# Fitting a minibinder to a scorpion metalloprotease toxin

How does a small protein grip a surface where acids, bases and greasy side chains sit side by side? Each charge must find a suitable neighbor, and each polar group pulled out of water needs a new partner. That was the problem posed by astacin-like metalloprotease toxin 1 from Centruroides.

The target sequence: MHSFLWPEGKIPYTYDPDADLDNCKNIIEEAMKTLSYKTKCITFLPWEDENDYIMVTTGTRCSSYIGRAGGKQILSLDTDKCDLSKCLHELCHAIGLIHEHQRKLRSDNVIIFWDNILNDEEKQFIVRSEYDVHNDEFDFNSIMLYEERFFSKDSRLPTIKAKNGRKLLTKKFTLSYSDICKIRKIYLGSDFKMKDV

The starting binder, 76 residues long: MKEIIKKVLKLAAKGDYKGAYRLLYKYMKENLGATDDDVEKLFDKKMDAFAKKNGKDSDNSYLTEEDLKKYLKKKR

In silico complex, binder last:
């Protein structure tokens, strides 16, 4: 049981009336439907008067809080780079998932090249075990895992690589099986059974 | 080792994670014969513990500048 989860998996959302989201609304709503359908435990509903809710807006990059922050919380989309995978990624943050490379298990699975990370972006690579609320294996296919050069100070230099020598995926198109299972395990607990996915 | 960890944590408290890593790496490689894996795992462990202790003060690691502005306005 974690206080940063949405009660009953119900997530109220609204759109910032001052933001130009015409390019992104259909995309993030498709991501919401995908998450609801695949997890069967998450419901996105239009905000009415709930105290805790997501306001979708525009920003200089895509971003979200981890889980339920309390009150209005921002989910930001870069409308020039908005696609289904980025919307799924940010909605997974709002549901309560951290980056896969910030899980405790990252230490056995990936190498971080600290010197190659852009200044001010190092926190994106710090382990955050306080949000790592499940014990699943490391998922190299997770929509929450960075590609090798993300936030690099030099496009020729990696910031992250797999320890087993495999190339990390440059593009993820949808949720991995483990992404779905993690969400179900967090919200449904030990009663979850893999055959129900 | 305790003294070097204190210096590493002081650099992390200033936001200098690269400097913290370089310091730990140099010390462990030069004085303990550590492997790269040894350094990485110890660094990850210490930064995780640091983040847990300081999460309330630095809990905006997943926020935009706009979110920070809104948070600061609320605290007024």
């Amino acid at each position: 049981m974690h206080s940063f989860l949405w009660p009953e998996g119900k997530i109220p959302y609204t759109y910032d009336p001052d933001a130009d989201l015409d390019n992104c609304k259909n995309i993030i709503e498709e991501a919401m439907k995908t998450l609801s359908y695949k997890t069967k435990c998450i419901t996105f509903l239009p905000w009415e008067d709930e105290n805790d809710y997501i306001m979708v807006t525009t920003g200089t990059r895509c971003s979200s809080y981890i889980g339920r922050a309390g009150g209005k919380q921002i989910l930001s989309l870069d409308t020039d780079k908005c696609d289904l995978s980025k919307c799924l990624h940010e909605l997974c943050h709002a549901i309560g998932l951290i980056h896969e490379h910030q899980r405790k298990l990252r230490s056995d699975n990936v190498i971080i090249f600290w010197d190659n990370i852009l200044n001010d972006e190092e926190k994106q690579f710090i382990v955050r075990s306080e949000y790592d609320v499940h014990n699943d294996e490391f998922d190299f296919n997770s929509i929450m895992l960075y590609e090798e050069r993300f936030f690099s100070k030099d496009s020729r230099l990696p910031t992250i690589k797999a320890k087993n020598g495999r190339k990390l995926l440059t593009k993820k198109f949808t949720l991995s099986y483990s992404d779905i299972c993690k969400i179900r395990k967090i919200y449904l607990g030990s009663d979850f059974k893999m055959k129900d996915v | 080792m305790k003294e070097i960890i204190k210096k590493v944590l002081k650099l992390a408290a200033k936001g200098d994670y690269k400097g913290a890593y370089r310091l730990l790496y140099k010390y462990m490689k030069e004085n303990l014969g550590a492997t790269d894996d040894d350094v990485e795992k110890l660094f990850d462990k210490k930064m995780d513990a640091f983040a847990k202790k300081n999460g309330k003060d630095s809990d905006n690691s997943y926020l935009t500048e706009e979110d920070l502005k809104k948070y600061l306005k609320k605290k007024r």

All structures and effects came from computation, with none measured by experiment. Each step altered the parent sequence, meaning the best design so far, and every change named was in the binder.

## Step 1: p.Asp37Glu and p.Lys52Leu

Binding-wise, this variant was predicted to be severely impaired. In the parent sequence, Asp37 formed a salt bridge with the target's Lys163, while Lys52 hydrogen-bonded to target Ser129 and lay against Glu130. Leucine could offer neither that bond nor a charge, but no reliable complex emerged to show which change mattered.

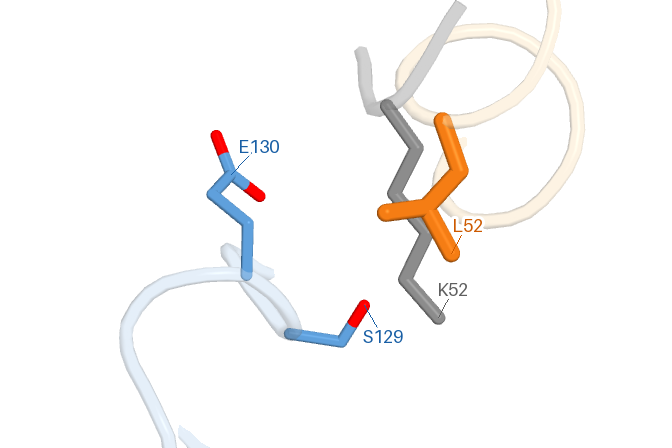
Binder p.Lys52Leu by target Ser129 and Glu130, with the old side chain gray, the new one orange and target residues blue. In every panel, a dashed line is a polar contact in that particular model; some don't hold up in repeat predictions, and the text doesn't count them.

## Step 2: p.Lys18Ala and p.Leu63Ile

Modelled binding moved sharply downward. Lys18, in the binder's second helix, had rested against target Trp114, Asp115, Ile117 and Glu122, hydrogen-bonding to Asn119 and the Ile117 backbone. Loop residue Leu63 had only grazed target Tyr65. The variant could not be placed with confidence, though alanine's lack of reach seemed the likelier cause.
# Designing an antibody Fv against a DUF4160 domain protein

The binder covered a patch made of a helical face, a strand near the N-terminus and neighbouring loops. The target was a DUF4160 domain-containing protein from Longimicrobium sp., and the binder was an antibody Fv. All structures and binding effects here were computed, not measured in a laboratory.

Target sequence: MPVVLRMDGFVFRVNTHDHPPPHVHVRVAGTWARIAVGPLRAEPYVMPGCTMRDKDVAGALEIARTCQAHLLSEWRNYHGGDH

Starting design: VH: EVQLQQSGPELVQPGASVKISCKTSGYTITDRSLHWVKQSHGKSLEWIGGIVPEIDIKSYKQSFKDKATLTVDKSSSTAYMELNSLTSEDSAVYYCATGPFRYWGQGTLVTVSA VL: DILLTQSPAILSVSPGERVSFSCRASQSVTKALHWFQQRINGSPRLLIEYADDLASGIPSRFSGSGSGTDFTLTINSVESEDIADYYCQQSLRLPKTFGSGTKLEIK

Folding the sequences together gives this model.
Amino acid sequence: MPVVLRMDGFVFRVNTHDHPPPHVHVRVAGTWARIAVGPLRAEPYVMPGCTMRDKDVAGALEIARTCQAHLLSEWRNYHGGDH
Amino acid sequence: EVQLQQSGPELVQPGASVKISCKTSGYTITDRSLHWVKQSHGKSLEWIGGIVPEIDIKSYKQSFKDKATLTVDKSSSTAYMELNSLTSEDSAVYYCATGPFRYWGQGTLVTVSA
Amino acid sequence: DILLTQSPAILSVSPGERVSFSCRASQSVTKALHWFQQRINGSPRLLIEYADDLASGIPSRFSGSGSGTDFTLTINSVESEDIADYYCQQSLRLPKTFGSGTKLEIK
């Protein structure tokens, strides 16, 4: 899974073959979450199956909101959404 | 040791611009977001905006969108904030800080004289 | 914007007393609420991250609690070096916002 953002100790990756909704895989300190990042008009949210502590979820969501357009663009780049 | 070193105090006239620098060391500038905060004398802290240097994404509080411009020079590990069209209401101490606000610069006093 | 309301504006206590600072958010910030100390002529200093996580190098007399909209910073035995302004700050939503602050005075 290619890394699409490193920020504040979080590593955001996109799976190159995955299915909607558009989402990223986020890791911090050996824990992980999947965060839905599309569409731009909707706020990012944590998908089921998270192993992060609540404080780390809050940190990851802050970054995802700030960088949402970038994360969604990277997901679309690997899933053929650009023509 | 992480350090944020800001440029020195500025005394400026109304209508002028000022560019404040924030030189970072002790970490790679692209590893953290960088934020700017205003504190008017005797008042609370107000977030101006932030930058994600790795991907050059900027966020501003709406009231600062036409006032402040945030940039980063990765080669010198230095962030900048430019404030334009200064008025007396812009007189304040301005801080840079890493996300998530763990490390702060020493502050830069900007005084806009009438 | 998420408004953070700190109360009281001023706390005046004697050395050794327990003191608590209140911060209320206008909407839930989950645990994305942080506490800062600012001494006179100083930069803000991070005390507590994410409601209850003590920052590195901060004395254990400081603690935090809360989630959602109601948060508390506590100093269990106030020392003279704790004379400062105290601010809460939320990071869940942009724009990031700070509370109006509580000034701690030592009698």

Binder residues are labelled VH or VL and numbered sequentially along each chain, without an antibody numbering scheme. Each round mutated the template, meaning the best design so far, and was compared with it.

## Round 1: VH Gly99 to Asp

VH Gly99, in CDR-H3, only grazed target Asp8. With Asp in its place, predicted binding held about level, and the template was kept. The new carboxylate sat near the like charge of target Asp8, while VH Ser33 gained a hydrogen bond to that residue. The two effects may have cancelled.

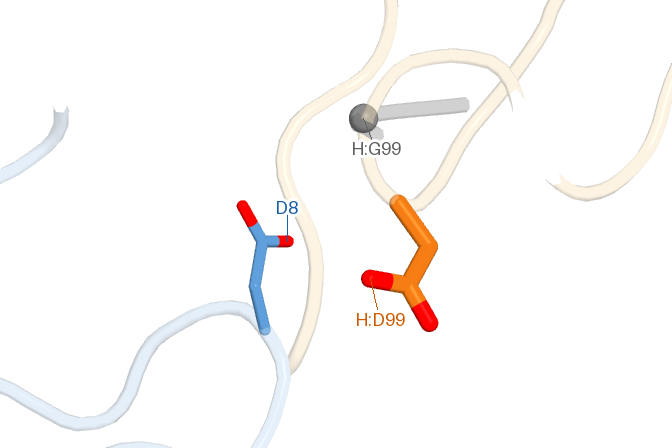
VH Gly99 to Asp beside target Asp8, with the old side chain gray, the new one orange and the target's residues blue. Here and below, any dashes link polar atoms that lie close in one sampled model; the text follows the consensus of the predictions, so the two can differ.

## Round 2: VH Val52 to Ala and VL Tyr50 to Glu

※

### [PROBLEM TO SOLVE]
Repeat the entries above exactly, beginning at their first line and ending with the line that contains "In silico complex, binder", with nothing added.

### [EXERCISE RESULT]
# Fitting a minibinder to a scorpion metalloprotease toxin

How does a small protein grip a surface where acids, bases and greasy side chains sit side by side? Each charge must find a suitable neighbor, and each polar group pulled out of water needs a new partner. That was the problem posed by astacin-like metalloprotease toxin 1 from Centruroides.

The target sequence: MHSFLWPEGKIPYTYDPDADLDNCKNIIEEAMKTLSYKTKCITFLPWEDENDYIMVTTGTRCSSYIGRAGGKQILSLDTDKCDLSKCLHELCHAIGLIHEHQRKLRSDNVIIFWDNILNDEEKQFIVRSEYDVHNDEFDFNSIMLYEERFFSKDSRLPTIKAKNGRKLLTKKFTLSYSDICKIRKIYLGSDFKMKDV

The starting binder, 76 residues long: MKEIIKKVLKLAAKGDYKGAYRLLYKYMKENLGATDDDVEKLFDKKMDAFAKKNGKDSDNSYLTEEDLKKYLKKKR

In silico complex, binder last:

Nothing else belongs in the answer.